Data to use:
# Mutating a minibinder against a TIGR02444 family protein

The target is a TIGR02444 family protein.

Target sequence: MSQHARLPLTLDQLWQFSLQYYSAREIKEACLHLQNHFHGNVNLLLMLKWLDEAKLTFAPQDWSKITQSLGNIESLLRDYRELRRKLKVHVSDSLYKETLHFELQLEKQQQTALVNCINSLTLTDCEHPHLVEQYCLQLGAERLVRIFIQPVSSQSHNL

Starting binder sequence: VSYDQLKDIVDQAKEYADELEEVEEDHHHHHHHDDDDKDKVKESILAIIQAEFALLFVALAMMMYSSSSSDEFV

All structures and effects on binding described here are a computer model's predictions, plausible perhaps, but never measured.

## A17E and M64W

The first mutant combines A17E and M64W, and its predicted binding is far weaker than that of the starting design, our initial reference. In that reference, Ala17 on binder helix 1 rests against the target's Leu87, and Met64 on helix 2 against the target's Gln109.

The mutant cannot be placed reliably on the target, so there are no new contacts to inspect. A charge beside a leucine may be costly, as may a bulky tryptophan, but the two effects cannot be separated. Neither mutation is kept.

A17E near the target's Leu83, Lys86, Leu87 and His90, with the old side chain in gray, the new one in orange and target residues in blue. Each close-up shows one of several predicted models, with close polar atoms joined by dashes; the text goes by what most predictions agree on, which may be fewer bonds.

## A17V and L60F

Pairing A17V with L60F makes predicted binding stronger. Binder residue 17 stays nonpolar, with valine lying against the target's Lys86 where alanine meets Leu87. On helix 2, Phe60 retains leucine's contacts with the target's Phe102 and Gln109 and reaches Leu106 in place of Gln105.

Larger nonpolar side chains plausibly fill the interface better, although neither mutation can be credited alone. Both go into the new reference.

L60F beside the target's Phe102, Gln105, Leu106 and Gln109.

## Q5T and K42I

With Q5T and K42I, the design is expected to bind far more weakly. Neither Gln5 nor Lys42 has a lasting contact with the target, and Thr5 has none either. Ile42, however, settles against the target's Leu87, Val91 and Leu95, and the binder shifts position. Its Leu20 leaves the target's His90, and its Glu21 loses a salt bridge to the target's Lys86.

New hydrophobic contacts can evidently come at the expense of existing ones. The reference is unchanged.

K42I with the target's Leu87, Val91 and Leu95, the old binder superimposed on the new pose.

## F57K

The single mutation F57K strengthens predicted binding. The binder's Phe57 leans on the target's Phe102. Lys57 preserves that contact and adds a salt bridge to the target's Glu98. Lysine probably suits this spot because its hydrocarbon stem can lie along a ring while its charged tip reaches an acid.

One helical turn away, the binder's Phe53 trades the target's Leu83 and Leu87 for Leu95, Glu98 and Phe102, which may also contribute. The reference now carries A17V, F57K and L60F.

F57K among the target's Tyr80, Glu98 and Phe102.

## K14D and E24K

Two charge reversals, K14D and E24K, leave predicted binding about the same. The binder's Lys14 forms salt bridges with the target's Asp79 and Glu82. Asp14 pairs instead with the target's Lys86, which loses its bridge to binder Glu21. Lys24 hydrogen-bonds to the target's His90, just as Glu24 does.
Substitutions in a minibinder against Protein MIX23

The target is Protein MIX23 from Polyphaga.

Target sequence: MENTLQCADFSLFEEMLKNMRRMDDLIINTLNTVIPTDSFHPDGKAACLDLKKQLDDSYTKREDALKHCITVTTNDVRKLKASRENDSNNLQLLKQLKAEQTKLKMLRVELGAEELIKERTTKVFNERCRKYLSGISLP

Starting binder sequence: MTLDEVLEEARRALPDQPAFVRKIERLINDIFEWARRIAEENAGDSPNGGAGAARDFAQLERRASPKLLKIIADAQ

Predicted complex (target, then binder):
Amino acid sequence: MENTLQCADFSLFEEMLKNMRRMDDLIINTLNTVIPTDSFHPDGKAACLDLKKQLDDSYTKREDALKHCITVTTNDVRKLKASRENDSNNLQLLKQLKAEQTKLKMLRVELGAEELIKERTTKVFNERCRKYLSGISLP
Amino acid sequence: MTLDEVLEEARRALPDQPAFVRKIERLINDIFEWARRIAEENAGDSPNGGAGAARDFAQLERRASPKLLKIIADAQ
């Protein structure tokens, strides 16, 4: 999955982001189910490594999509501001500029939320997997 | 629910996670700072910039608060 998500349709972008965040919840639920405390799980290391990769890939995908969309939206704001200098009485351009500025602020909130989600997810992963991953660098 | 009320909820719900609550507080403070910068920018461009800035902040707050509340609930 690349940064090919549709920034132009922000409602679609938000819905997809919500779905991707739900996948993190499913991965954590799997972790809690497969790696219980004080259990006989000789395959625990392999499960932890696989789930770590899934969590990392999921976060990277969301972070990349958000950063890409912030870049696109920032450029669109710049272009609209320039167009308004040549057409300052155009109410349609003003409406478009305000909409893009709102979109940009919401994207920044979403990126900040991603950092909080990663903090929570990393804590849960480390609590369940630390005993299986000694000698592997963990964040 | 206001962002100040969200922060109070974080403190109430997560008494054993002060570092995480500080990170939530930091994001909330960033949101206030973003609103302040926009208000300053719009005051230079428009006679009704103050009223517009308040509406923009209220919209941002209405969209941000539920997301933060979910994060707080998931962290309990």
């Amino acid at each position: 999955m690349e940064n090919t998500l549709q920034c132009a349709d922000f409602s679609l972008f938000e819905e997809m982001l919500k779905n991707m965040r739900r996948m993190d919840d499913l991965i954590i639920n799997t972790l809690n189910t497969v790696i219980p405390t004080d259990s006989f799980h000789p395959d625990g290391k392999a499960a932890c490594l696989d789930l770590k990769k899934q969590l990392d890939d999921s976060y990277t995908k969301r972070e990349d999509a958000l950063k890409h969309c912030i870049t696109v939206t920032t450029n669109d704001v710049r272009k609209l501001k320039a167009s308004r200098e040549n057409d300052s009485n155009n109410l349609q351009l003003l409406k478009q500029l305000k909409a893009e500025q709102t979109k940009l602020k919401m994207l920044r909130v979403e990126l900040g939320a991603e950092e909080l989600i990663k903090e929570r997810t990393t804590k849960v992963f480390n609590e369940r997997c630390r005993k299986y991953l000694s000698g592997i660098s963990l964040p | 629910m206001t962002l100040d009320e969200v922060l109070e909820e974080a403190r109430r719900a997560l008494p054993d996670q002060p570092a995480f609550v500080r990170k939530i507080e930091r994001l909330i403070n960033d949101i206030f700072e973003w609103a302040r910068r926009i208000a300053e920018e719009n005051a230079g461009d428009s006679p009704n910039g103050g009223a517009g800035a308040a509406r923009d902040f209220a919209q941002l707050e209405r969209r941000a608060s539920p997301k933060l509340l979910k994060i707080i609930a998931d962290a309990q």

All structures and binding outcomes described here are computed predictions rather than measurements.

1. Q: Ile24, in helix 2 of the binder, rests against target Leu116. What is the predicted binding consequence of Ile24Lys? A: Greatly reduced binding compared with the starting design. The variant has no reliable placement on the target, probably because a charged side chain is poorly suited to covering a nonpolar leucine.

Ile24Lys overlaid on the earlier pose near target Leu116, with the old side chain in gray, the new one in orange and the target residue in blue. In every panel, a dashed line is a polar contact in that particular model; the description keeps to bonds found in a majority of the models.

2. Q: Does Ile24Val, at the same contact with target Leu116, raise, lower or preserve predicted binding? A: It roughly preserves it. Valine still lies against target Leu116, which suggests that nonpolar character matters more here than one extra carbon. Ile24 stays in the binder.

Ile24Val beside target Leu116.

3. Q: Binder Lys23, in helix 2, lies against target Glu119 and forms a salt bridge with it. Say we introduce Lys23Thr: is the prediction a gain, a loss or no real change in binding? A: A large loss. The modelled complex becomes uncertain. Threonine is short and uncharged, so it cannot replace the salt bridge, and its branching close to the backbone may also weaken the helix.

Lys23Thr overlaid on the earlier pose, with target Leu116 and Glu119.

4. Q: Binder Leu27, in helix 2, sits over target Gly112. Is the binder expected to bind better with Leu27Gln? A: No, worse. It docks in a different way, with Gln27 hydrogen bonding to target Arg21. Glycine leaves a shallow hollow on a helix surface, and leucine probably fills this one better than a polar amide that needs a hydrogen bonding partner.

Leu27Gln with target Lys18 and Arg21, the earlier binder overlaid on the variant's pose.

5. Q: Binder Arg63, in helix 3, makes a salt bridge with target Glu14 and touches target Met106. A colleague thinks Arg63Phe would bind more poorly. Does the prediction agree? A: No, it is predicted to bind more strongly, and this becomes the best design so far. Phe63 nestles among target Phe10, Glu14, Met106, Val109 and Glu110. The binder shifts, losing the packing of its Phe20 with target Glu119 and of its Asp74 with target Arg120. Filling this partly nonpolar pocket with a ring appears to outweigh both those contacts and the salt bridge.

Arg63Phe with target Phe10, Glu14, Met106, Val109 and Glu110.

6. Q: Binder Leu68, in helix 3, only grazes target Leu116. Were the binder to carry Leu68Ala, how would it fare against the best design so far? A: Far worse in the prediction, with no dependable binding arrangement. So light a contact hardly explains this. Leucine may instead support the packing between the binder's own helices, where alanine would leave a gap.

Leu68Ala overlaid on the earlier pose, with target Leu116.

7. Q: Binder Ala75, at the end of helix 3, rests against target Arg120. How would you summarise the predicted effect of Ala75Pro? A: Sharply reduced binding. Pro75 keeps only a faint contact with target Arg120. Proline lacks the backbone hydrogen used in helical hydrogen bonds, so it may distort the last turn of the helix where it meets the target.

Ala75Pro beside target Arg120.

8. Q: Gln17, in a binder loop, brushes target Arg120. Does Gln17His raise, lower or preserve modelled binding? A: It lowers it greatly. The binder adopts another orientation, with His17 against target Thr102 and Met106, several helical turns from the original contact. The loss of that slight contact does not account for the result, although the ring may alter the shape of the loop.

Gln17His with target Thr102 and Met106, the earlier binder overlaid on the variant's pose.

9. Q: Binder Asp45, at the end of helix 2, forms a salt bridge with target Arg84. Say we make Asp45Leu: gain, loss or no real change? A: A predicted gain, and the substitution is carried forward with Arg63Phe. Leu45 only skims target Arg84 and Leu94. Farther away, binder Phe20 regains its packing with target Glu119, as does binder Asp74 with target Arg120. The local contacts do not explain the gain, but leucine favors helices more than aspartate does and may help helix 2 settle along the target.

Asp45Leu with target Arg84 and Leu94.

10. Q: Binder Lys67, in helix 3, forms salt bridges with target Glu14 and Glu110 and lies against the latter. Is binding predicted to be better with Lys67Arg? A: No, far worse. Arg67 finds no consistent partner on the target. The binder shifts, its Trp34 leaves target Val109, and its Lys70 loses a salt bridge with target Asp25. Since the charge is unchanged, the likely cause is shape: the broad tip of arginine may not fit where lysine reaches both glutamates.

Exercise: Beginning at the line with "4. Q: Binder" and ending at the line with "Leu27Gln with target", reproduce each line of the data above exactly, and add no other lines.

Expected answer:
4. Q: Binder Leu27, in helix 2, sits over target Gly112. Is the binder expected to bind better with Leu27Gln? A: No, worse. It docks in a different way, with Gln27 hydrogen bonding to target Arg21. Glycine leaves a shallow hollow on a helix surface, and leucine probably fills this one better than a polar amide that needs a hydrogen bonding partner.

Leu27Gln with target Lys18 and Arg21, the earlier binder overlaid on the variant's pose.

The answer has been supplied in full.